EXERCISE GOAL: Below is a listing; restate from it, character for character, the lines beginning at the line holding "F84V among target" and ending at the line holding "Client: Tell me", both included.
-- SOURCE DATA follows --
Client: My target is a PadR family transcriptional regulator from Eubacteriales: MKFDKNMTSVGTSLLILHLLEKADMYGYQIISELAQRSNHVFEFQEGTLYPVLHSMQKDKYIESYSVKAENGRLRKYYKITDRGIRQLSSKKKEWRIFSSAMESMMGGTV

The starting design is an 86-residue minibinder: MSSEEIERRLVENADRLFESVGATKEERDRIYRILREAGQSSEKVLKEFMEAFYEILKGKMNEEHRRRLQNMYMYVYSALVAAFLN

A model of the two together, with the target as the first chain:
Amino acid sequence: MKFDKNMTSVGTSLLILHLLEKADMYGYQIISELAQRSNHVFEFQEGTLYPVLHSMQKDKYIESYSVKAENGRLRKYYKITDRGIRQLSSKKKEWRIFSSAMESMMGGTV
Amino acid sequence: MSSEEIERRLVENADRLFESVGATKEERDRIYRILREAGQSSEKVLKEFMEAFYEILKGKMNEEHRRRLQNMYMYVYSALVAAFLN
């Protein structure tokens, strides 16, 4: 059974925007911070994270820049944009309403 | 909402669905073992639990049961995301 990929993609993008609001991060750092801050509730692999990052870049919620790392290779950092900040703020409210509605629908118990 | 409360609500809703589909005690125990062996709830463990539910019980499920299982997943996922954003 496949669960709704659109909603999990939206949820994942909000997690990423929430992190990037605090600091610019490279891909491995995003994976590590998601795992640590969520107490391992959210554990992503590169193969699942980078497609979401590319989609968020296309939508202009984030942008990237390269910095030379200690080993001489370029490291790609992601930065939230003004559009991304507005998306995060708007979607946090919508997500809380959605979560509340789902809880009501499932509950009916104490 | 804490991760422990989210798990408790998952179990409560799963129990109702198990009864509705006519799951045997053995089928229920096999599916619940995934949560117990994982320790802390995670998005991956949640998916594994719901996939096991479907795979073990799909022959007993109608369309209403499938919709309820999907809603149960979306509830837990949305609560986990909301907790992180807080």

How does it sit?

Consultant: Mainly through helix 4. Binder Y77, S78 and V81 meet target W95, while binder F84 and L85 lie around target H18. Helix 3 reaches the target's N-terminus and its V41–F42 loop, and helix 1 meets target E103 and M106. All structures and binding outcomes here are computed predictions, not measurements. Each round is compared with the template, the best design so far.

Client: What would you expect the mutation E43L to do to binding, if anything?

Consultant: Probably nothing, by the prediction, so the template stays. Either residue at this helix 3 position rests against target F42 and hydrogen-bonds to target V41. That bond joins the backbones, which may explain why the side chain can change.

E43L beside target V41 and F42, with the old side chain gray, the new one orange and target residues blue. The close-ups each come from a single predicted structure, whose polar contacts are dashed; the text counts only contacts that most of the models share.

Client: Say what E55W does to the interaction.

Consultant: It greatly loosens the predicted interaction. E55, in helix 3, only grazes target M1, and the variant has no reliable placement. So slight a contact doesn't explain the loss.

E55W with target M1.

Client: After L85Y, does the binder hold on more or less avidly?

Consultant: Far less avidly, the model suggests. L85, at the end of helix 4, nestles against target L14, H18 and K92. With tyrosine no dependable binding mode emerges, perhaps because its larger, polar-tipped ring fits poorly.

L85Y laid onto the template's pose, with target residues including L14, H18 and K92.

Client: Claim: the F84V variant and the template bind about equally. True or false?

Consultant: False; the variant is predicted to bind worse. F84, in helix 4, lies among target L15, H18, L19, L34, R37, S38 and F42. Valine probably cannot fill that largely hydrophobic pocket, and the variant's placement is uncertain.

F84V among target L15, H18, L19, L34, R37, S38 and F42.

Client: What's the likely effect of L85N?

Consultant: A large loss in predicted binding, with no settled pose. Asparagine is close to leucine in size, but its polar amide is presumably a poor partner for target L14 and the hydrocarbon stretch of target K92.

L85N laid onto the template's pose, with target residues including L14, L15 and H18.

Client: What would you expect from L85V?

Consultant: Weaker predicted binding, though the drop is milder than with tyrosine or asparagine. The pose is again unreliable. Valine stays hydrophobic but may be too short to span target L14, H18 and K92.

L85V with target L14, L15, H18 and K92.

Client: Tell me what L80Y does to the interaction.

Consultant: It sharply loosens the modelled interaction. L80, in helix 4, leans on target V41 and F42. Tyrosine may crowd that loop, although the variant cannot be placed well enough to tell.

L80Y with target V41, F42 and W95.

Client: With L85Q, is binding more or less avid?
-- SOURCE DATA concluded --
SOLUTION TO THIS EXERCISE:
F84V among target L15, H18, L19, L34, R37, S38 and F42.

Client: What's the likely effect of L85N?

Consultant: A large loss in predicted binding, with no settled pose. Asparagine is close to leucine in size, but its polar amide is presumably a poor partner for target L14 and the hydrocarbon stretch of target K92.

L85N laid onto the template's pose, with target residues including L14, L15 and H18.

Client: What would you expect from L85V?

Consultant: Weaker predicted binding, though the drop is milder than with tyrosine or asparagine. The pose is again unreliable. Valine stays hydrophobic but may be too short to span target L14, H18 and K92.

L85V with target L14, L15, H18 and K92.

Client: Tell me what L80Y does to the interaction.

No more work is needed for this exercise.